=== Data records ===

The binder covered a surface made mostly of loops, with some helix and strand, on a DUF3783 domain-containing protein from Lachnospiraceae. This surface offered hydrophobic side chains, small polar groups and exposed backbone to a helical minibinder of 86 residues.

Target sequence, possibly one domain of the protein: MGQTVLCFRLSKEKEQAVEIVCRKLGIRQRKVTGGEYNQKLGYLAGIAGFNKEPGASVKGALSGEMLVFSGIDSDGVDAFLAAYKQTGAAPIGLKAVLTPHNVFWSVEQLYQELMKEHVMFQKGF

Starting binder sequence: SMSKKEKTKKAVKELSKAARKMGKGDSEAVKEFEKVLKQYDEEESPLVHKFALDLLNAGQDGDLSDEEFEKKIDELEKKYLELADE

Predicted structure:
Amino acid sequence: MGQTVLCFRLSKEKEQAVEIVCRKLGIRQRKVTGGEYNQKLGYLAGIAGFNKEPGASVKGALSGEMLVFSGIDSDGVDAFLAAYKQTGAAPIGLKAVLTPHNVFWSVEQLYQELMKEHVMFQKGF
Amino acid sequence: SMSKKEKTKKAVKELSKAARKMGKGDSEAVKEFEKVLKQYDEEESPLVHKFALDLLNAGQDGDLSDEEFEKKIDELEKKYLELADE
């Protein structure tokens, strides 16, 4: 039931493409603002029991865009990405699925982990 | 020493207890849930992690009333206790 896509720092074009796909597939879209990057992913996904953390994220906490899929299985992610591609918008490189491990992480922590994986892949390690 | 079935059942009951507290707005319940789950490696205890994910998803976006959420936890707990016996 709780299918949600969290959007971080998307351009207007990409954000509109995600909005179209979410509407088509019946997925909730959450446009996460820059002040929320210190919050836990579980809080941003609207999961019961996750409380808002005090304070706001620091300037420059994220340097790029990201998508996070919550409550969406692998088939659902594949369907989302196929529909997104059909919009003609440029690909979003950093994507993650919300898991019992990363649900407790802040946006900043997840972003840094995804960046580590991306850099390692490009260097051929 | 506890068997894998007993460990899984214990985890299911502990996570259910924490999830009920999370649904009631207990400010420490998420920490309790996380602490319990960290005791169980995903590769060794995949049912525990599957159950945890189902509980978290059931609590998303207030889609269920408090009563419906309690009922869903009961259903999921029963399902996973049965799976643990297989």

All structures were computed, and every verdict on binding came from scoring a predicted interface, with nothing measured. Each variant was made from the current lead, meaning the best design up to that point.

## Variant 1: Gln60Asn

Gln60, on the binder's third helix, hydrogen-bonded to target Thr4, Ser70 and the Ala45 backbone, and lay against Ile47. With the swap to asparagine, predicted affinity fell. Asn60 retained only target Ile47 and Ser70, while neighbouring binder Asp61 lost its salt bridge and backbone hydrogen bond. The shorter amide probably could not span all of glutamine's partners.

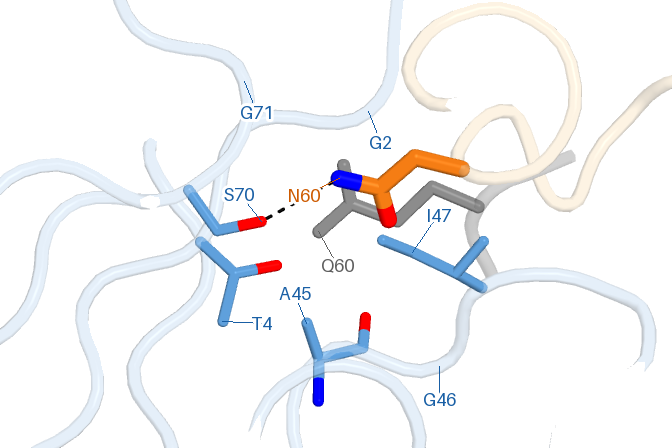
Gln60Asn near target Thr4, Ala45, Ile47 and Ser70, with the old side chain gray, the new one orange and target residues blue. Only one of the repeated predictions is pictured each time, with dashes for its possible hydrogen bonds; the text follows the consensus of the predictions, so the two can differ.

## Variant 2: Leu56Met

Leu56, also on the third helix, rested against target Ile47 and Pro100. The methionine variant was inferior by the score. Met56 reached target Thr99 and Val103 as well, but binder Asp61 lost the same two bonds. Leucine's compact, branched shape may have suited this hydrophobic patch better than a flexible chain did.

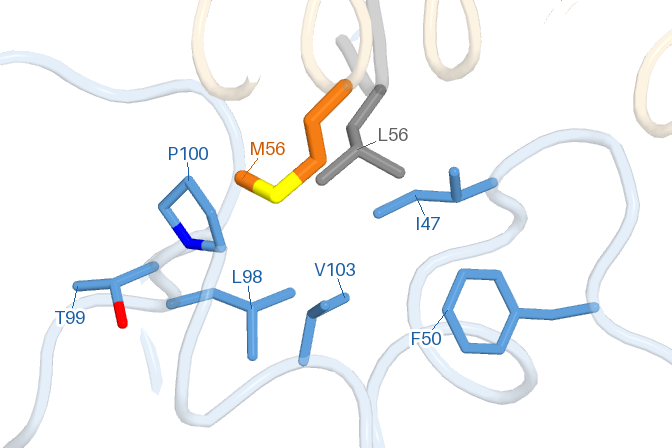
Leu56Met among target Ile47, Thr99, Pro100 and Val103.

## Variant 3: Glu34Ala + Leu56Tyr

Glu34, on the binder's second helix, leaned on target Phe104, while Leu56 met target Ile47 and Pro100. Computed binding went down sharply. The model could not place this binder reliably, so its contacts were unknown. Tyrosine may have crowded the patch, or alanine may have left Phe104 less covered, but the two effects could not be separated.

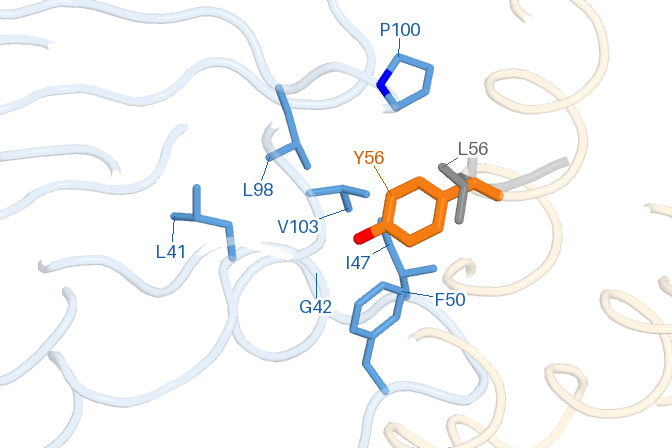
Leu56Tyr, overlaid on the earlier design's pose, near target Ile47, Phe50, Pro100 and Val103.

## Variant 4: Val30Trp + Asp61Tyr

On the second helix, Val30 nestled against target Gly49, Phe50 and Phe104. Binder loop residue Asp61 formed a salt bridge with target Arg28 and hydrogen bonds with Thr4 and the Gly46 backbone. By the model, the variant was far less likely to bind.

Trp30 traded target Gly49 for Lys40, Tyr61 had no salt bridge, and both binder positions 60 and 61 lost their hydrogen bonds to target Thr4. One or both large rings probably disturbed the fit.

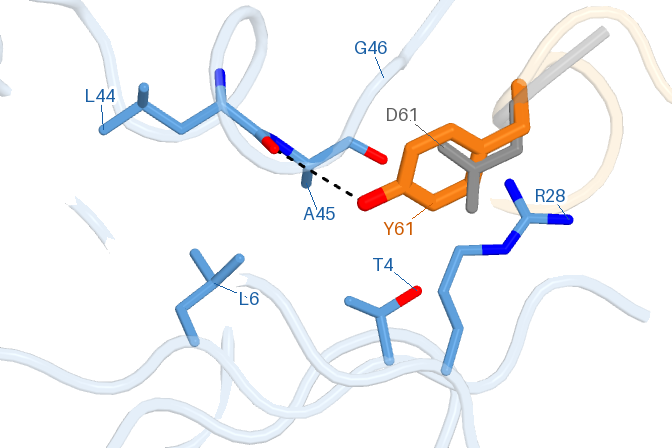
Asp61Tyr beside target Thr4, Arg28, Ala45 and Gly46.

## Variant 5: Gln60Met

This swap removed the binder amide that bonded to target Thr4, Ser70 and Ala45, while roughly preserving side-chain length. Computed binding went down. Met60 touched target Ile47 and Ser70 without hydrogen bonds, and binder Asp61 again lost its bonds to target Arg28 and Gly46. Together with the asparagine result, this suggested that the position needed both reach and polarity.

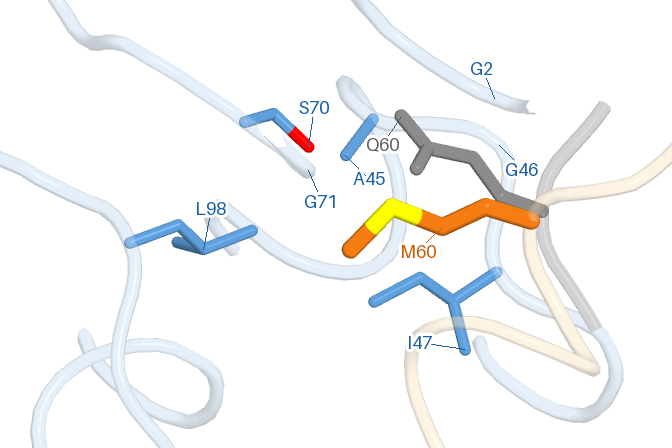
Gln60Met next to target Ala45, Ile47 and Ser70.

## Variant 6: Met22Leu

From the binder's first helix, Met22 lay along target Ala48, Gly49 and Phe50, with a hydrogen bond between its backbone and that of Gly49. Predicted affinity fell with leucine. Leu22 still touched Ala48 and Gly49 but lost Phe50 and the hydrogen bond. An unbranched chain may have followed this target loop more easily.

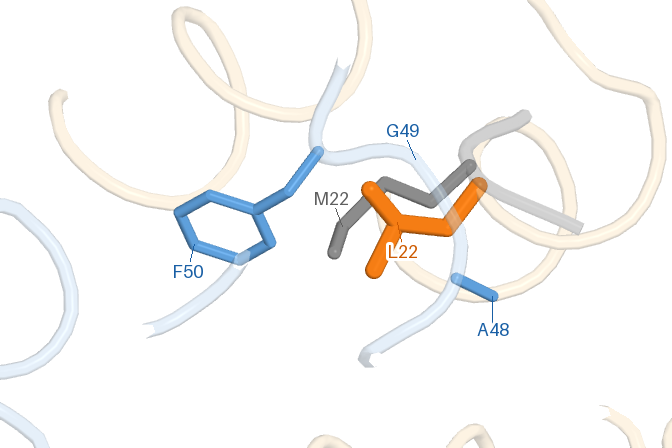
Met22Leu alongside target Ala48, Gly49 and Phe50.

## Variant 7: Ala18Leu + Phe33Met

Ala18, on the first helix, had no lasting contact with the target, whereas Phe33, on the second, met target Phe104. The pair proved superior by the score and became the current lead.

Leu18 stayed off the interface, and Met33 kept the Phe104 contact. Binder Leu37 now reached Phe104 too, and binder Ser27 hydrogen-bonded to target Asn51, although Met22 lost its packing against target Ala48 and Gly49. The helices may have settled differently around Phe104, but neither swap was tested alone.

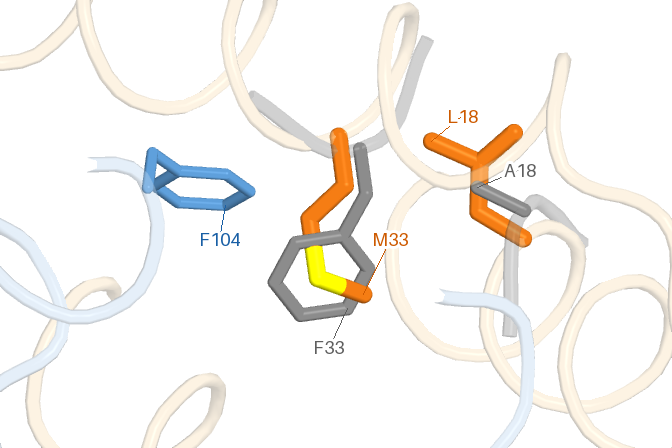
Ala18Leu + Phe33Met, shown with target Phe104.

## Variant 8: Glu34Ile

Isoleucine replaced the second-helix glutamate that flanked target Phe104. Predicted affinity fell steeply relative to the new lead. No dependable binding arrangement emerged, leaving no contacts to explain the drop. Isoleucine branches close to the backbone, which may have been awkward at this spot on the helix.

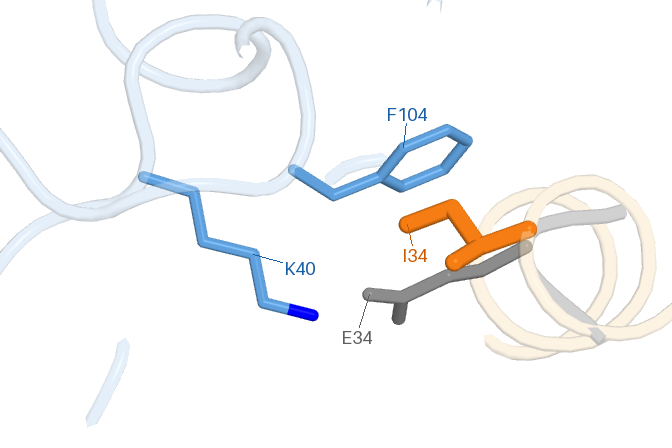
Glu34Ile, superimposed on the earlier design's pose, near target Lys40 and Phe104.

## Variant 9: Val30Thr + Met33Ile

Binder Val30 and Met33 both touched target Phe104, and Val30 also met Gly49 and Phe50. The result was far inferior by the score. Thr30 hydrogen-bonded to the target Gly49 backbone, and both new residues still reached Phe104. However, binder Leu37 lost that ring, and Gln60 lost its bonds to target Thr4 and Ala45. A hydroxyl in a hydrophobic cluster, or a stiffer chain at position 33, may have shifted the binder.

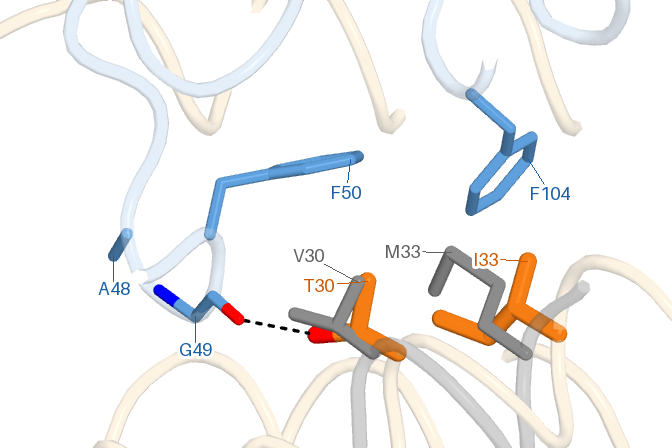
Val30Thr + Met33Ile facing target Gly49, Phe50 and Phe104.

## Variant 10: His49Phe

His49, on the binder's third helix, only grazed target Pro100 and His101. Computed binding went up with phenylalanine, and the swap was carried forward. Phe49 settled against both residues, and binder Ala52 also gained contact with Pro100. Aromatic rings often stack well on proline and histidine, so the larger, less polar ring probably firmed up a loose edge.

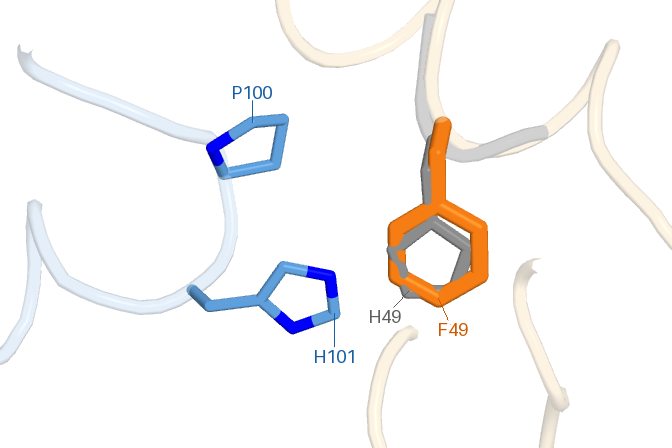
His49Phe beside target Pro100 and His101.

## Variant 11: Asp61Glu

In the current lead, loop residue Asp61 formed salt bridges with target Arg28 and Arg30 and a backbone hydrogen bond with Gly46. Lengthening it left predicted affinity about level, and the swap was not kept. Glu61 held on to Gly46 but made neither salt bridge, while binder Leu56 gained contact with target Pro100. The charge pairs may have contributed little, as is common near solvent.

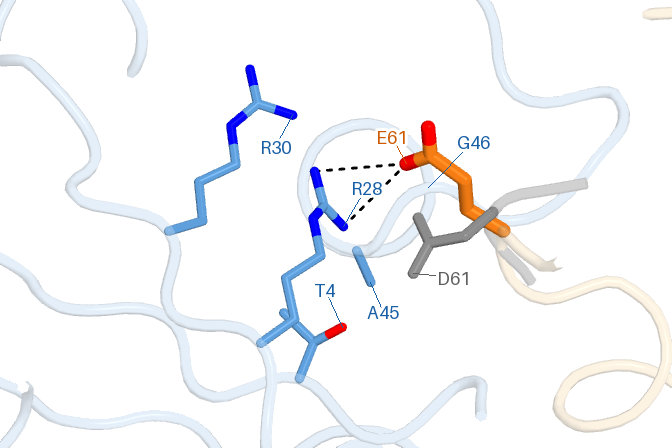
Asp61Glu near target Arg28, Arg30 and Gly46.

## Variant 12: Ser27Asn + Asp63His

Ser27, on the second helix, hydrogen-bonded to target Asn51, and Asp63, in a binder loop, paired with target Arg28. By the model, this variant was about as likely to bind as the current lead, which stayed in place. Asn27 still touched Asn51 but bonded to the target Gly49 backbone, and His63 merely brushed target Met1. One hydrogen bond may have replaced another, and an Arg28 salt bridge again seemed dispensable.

===

• _Task to complete_
Exactly the lines above from the one with "Asp61Glu near target Arg28, Arg30 and Gly46." to the one with "## Variant 12: Ser27Asn + Asp63His", both included, are to be quoted; leave the rest out.

• _Written answer_
Asp61Glu near target Arg28, Arg30 and Gly46.

## Variant 12: Ser27Asn + Asp63His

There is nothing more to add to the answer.